Returns an array whose first element contains the quotient and whose second element contains the "common residue". If the remainder would be positive, the "common residue" and the remainder are the same. If the remainder would be negative, the "common residue" is equal to the sum of the remainder and the divisor (basically, the "common residue" is the first positive modulo).
Calculates the greatest common divisor and Bézout's identity.
Say you have 693 and 609. The GCD is 21. Bézout's identity states that there exist integers x and y such that 693*x + 609*y == 21. In point of fact, there are actually an infinite number of x and y combinations and which combination is returned is dependant upon which mode is in use. See Bézout's identity - Wikipedia for more information.
Assuming the $t parameter is not set, this function has an error rate of 2**-80. The main motivation for the $t parameter is distributability. Math_BigInteger::randomPrime() can be distributed accross multiple pageloads on a website instead of just one.

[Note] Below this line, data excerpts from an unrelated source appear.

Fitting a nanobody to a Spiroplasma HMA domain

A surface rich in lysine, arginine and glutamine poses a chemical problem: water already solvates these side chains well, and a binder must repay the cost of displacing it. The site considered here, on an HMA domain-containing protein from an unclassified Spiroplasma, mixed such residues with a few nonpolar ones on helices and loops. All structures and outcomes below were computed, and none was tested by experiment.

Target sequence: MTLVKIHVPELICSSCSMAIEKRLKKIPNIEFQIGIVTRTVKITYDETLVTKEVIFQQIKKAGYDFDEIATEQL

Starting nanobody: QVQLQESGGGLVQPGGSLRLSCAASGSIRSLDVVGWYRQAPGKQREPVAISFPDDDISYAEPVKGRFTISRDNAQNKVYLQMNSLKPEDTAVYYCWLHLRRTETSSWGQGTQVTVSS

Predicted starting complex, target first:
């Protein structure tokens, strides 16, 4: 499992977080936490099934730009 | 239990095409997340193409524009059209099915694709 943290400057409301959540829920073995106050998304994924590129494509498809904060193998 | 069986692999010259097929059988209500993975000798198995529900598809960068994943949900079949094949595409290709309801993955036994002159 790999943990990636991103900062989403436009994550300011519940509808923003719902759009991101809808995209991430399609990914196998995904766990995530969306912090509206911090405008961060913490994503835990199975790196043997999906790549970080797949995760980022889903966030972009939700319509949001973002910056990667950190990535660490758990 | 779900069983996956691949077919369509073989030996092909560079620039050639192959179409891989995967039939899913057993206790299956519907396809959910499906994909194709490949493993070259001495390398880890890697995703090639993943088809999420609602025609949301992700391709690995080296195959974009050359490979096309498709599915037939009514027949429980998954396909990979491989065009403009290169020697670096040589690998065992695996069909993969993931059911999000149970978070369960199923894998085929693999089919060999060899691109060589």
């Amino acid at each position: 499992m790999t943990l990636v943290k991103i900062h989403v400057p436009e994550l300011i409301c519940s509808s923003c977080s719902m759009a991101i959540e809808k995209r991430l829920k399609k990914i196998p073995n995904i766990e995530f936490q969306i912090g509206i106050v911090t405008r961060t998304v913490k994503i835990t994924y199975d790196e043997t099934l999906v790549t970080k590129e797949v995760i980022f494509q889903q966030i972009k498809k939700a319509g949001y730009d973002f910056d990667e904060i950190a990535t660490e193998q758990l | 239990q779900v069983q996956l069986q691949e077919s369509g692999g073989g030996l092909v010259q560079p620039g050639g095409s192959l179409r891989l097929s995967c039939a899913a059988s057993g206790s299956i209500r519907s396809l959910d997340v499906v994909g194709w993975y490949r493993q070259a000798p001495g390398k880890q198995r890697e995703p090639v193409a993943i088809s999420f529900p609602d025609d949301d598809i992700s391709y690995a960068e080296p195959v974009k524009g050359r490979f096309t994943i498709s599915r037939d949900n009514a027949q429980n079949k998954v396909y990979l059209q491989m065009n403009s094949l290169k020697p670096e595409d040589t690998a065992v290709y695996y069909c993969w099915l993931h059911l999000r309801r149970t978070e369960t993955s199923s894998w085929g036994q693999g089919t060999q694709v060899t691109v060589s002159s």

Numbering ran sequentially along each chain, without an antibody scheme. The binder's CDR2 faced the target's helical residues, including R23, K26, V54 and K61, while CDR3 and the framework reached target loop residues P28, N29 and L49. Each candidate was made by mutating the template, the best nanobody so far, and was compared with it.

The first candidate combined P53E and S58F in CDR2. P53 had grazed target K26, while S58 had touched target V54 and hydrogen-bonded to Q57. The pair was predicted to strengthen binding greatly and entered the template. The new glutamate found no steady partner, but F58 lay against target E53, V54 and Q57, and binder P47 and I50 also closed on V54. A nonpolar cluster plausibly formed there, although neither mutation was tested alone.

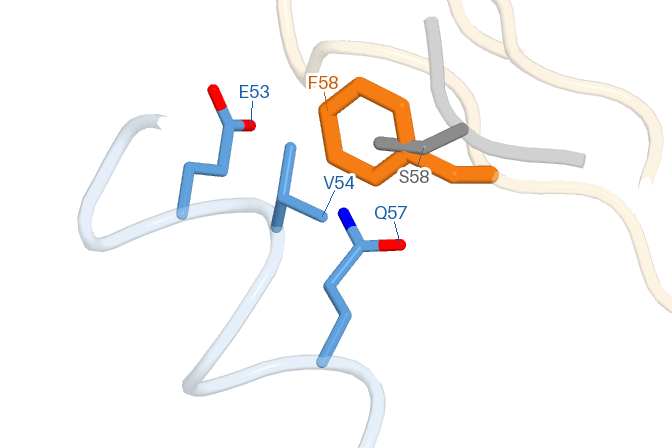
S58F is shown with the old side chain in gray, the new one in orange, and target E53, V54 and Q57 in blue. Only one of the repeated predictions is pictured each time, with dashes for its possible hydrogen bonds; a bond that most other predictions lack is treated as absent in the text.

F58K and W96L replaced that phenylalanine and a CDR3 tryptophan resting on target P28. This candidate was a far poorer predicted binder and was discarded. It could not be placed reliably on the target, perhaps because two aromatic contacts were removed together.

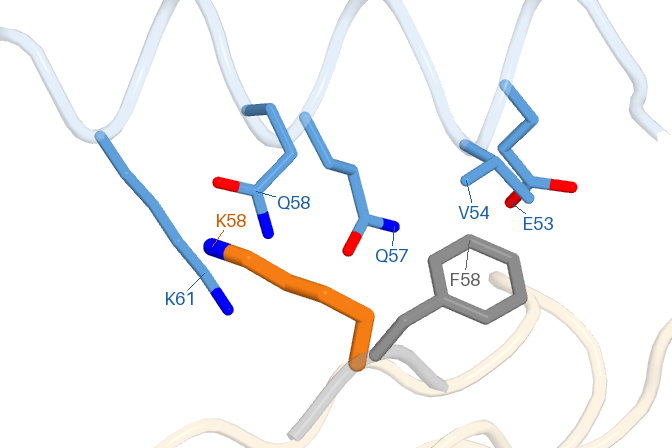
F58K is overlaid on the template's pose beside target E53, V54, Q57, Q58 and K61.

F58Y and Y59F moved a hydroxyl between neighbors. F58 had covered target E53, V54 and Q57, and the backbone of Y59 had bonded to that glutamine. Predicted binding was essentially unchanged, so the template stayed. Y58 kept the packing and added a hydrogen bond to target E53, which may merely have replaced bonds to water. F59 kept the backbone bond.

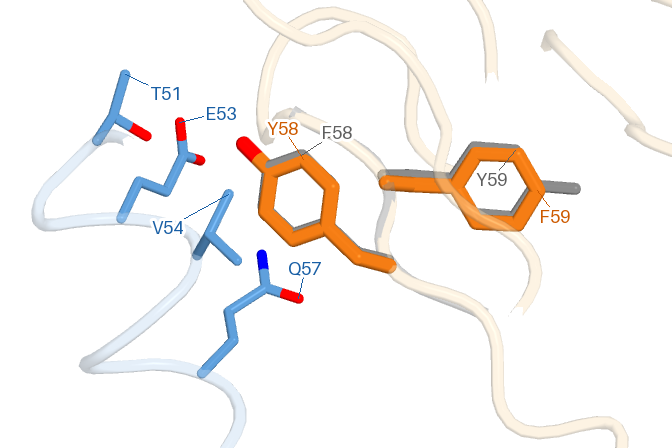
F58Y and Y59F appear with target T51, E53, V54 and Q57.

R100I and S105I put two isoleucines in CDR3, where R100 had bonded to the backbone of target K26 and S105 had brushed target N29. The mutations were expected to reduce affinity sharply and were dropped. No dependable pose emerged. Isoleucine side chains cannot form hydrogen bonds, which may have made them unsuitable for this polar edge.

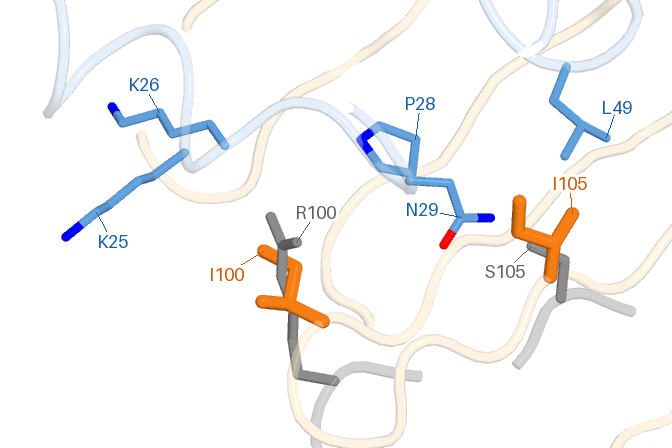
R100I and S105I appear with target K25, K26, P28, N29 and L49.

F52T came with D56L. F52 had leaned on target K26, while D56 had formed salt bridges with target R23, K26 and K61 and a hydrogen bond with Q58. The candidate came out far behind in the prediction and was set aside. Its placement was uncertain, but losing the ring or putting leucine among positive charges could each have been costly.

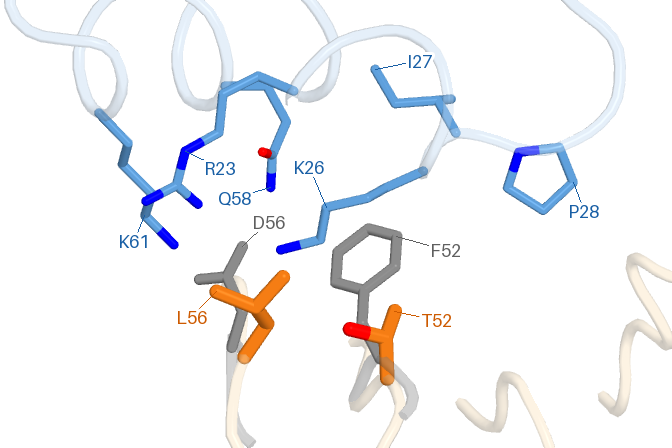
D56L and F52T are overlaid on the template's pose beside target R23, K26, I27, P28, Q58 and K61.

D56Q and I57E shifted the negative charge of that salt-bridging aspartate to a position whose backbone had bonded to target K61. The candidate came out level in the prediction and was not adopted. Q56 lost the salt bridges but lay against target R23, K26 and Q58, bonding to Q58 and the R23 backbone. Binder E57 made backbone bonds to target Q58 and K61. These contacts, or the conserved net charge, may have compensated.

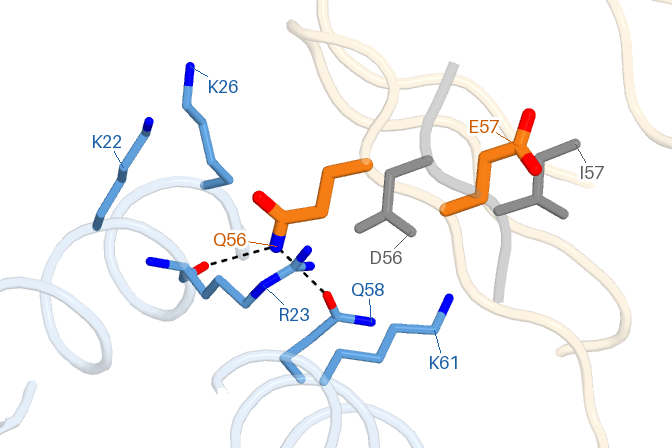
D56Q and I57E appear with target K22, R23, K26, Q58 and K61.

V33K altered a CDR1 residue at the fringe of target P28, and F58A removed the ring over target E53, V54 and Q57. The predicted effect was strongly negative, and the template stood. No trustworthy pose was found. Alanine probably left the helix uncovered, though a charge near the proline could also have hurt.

$generator should be the name of a random generating function whose first parameter is the minimum value and whose second parameter is the maximum value. If this function needs to be seeded, it should be seeded prior to calling Math_BigInteger::random() or Math_BigInteger::randomPrime()
If the random generating function is not explicitly set, it'll be assumed to be mt_rand().
Although you can call Math_BigInteger::__toString() directly in PHP5, you cannot call Math_BigInteger::__clone() directly in PHP5. You can in PHP4 since it's not a magic method, but in PHP5, you have to call it by using the PHP5 only syntax of $y = clone $x. As such, if you're trying to write an application that works on both PHP4 and PHP5, call Math_BigInteger::copy(), instead.